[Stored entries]
+ + + + +

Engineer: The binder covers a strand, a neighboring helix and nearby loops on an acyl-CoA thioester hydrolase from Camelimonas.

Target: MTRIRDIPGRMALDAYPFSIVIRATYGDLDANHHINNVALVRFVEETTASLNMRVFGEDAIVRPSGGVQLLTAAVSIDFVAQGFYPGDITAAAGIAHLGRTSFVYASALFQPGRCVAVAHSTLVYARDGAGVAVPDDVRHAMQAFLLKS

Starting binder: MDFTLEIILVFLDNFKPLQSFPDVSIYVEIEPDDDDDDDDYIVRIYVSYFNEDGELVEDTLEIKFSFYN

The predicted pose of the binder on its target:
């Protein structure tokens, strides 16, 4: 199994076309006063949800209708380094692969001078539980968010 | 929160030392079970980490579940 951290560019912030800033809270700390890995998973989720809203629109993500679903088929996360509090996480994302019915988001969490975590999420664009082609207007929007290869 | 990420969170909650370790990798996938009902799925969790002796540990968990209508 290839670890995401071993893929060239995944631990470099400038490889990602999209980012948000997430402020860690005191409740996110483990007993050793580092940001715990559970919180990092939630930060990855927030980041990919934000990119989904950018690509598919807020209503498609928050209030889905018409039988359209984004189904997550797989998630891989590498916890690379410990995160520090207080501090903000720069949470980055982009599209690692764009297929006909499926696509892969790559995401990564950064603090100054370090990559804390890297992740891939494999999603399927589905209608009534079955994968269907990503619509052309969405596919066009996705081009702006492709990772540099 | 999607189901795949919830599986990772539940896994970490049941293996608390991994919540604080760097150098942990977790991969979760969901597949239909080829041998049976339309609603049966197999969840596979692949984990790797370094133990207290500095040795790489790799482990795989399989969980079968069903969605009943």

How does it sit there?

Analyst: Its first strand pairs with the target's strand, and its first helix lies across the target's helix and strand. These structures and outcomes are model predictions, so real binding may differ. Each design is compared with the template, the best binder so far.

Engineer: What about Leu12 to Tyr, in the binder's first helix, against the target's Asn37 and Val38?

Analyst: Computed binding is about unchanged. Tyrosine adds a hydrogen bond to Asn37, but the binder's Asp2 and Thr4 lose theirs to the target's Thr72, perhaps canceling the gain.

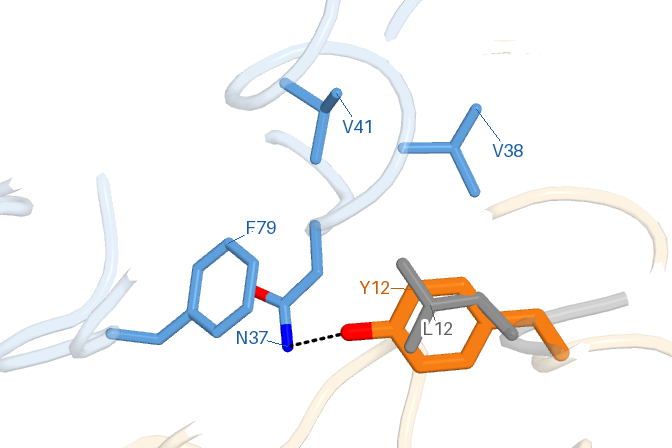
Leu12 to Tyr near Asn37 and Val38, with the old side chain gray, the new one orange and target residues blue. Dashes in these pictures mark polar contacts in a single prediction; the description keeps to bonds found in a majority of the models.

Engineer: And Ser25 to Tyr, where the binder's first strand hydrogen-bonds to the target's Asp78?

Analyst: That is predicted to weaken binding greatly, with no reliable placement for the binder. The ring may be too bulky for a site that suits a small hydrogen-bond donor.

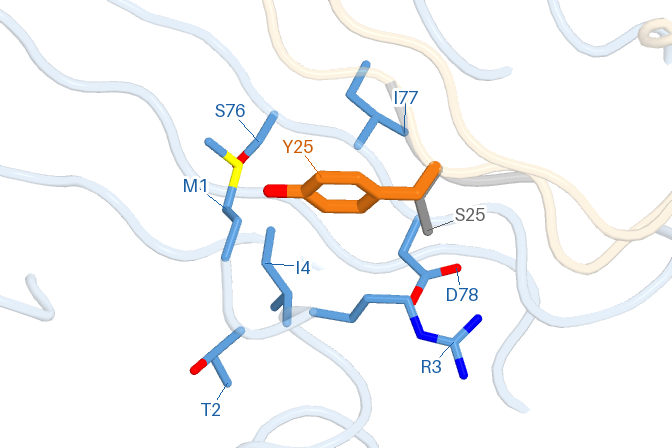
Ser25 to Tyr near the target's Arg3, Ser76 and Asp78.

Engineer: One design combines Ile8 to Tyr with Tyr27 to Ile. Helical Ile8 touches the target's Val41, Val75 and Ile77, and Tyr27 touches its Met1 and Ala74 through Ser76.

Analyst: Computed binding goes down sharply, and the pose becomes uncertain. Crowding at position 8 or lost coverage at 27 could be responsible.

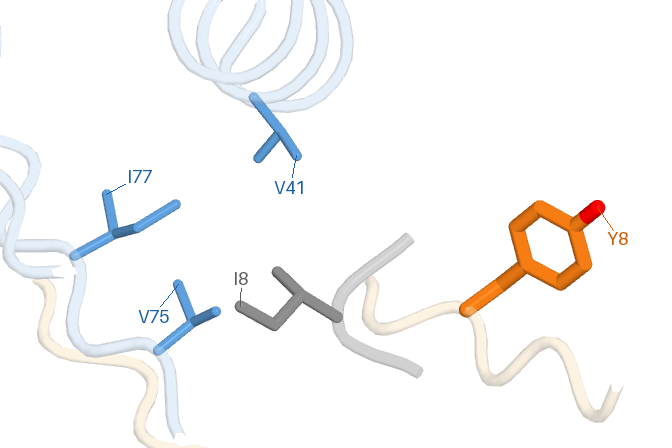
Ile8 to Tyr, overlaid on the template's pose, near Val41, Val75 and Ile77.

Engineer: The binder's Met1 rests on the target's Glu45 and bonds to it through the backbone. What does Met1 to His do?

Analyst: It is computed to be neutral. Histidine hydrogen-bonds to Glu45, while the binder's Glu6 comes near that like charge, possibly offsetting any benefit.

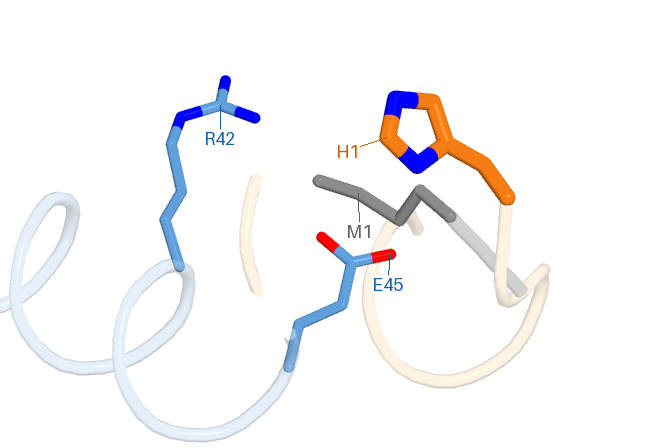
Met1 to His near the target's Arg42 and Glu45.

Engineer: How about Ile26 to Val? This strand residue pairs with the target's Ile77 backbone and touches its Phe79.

+ + + + +

◆ **What is expected**
What is needed is an exact copy of the records above, with no pictures in it.

◆ **Response**
Engineer: The binder covers a strand, a neighboring helix and nearby loops on an acyl-CoA thioester hydrolase from Camelimonas.

Target: MTRIRDIPGRMALDAYPFSIVIRATYGDLDANHHINNVALVRFVEETTASLNMRVFGEDAIVRPSGGVQLLTAAVSIDFVAQGFYPGDITAAAGIAHLGRTSFVYASALFQPGRCVAVAHSTLVYARDGAGVAVPDDVRHAMQAFLLKS

Starting binder: MDFTLEIILVFLDNFKPLQSFPDVSIYVEIEPDDDDDDDDYIVRIYVSYFNEDGELVEDTLEIKFSFYN

The predicted pose of the binder on its target:
């Protein structure tokens, strides 16, 4: 199994076309006063949800209708380094692969001078539980968010 | 929160030392079970980490579940 951290560019912030800033809270700390890995998973989720809203629109993500679903088929996360509090996480994302019915988001969490975590999420664009082609207007929007290869 | 990420969170909650370790990798996938009902799925969790002796540990968990209508 290839670890995401071993893929060239995944631990470099400038490889990602999209980012948000997430402020860690005191409740996110483990007993050793580092940001715990559970919180990092939630930060990855927030980041990919934000990119989904950018690509598919807020209503498609928050209030889905018409039988359209984004189904997550797989998630891989590498916890690379410990995160520090207080501090903000720069949470980055982009599209690692764009297929006909499926696509892969790559995401990564950064603090100054370090990559804390890297992740891939494999999603399927589905209608009534079955994968269907990503619509052309969405596919066009996705081009702006492709990772540099 | 999607189901795949919830599986990772539940896994970490049941293996608390991994919540604080760097150098942990977790991969979760969901597949239909080829041998049976339309609603049966197999969840596979692949984990790797370094133990207290500095040795790489790799482990795989399989969980079968069903969605009943």

How does it sit there?

Analyst: Its first strand pairs with the target's strand, and its first helix lies across the target's helix and strand. These structures and outcomes are model predictions, so real binding may differ. Each design is compared with the template, the best binder so far.

Engineer: What about Leu12 to Tyr, in the binder's first helix, against the target's Asn37 and Val38?

Analyst: Computed binding is about unchanged. Tyrosine adds a hydrogen bond to Asn37, but the binder's Asp2 and Thr4 lose theirs to the target's Thr72, perhaps canceling the gain.

Leu12 to Tyr near Asn37 and Val38, with the old side chain gray, the new one orange and target residues blue. Dashes in these pictures mark polar contacts in a single prediction; the description keeps to bonds found in a majority of the models.

Engineer: And Ser25 to Tyr, where the binder's first strand hydrogen-bonds to the target's Asp78?

Analyst: That is predicted to weaken binding greatly, with no reliable placement for the binder. The ring may be too bulky for a site that suits a small hydrogen-bond donor.

Ser25 to Tyr near the target's Arg3, Ser76 and Asp78.

Engineer: One design combines Ile8 to Tyr with Tyr27 to Ile. Helical Ile8 touches the target's Val41, Val75 and Ile77, and Tyr27 touches its Met1 and Ala74 through Ser76.

Analyst: Computed binding goes down sharply, and the pose becomes uncertain. Crowding at position 8 or lost coverage at 27 could be responsible.

Ile8 to Tyr, overlaid on the template's pose, near Val41, Val75 and Ile77.

Engineer: The binder's Met1 rests on the target's Glu45 and bonds to it through the backbone. What does Met1 to His do?

Analyst: It is computed to be neutral. Histidine hydrogen-bonds to Glu45, while the binder's Glu6 comes near that like charge, possibly offsetting any benefit.

Met1 to His near the target's Arg42 and Glu45.

Engineer: How about Ile26 to Val? This strand residue pairs with the target's Ile77 backbone and touches its Phe79.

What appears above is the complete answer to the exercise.